Work item: In the records below, begin at the line containing "The starting design, a" and end at the line containing "Here is the"; quote every line in that span exactly, including both boundary lines, and no others.

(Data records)
※ ※ ※

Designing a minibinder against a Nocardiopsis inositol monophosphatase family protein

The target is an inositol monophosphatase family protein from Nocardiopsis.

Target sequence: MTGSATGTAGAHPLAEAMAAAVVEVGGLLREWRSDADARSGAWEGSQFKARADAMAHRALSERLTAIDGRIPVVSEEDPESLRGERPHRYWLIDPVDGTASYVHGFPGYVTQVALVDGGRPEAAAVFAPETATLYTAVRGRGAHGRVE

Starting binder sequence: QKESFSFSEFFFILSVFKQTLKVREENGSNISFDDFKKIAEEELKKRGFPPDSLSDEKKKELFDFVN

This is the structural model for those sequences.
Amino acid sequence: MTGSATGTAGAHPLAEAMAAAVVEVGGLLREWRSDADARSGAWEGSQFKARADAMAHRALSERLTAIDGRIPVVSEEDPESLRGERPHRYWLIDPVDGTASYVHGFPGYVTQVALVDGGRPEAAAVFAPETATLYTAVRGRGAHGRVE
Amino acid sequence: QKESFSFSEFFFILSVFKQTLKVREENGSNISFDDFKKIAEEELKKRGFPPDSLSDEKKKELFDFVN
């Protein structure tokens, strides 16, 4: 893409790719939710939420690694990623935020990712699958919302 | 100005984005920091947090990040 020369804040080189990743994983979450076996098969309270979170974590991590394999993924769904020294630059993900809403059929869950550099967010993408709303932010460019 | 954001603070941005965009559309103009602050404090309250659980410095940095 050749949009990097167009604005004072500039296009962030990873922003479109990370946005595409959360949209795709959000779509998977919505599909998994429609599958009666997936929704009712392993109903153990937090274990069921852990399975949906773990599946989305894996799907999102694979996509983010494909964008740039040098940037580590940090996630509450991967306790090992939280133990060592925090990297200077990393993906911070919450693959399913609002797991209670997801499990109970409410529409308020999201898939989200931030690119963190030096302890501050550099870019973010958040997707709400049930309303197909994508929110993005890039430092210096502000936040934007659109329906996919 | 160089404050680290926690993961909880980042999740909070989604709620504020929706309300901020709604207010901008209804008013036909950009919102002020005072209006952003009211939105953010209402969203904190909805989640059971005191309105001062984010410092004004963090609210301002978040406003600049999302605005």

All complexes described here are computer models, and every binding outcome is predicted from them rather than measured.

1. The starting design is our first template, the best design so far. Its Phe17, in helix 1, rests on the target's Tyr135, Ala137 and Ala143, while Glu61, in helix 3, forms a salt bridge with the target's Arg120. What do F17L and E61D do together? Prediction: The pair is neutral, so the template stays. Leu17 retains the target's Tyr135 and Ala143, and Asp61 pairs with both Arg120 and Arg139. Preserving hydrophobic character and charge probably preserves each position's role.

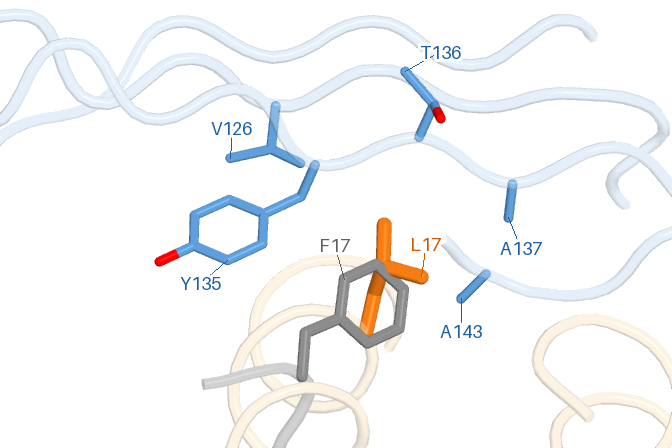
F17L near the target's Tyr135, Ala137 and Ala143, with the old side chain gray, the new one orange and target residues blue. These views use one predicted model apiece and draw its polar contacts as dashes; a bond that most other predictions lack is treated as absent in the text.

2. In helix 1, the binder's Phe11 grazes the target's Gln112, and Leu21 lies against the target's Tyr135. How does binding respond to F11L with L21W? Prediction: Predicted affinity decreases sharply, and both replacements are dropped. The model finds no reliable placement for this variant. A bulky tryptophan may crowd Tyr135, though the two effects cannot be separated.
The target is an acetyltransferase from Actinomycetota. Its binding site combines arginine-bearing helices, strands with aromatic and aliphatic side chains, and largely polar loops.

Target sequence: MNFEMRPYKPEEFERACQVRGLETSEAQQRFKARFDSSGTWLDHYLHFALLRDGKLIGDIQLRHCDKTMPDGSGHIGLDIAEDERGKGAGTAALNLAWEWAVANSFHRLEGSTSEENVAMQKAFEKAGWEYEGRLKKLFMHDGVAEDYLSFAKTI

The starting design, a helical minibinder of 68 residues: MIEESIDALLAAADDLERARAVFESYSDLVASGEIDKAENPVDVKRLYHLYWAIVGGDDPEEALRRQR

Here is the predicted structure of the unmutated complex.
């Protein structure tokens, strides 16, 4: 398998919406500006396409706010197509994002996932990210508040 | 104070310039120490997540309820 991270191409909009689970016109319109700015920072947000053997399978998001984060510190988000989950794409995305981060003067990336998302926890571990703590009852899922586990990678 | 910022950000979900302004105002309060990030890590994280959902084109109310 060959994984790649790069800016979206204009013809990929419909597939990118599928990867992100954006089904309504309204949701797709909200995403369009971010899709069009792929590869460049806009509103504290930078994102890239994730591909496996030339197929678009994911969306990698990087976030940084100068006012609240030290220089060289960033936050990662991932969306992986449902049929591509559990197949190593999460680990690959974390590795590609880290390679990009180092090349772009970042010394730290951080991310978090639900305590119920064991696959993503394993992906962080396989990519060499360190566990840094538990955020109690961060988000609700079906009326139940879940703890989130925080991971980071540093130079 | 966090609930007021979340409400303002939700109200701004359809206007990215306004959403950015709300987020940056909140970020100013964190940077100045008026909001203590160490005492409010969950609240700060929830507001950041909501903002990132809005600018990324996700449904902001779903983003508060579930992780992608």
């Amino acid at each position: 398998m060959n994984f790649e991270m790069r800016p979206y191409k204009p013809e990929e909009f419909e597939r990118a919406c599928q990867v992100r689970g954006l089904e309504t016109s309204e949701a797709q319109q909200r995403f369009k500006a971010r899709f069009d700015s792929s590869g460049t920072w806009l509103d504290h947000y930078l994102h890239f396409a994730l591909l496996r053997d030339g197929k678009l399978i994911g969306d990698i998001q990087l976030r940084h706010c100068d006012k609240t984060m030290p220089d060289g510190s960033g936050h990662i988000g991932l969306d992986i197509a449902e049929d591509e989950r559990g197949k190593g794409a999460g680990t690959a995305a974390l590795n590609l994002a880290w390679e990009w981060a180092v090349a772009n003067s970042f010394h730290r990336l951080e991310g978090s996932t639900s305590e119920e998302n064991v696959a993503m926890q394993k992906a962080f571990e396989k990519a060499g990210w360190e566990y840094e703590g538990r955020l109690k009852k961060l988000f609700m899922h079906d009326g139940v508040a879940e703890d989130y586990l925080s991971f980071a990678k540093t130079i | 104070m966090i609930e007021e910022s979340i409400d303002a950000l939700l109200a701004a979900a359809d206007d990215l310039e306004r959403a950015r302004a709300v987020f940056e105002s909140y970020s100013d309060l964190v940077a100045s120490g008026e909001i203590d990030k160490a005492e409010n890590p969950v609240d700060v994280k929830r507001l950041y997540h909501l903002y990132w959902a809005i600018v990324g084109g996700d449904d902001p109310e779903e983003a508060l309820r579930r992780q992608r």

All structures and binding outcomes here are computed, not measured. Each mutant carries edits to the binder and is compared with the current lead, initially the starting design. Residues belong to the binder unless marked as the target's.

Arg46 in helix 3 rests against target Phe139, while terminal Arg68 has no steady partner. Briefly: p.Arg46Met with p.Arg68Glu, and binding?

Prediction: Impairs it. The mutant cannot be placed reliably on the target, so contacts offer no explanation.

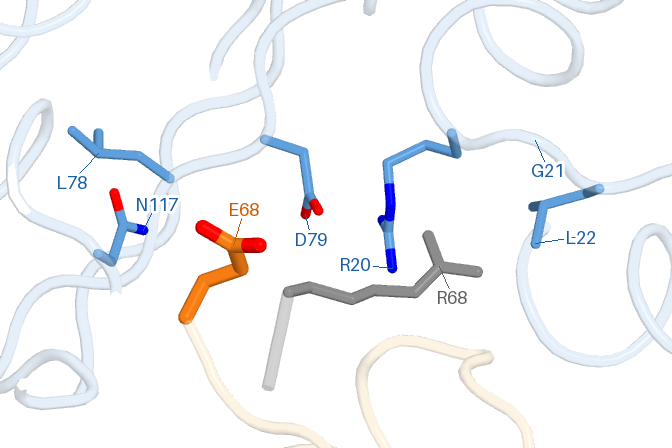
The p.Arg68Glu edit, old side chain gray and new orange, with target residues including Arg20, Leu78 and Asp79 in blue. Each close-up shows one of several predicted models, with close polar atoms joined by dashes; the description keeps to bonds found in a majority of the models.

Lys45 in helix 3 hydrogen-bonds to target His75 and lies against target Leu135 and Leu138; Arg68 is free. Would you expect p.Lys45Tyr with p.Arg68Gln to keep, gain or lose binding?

※ ※ ※

Answer space:
The starting design, a helical minibinder of 68 residues: MIEESIDALLAAADDLERARAVFESYSDLVASGEIDKAENPVDVKRLYHLYWAIVGGDDPEEALRRQR

Here is the predicted structure of the unmutated complex.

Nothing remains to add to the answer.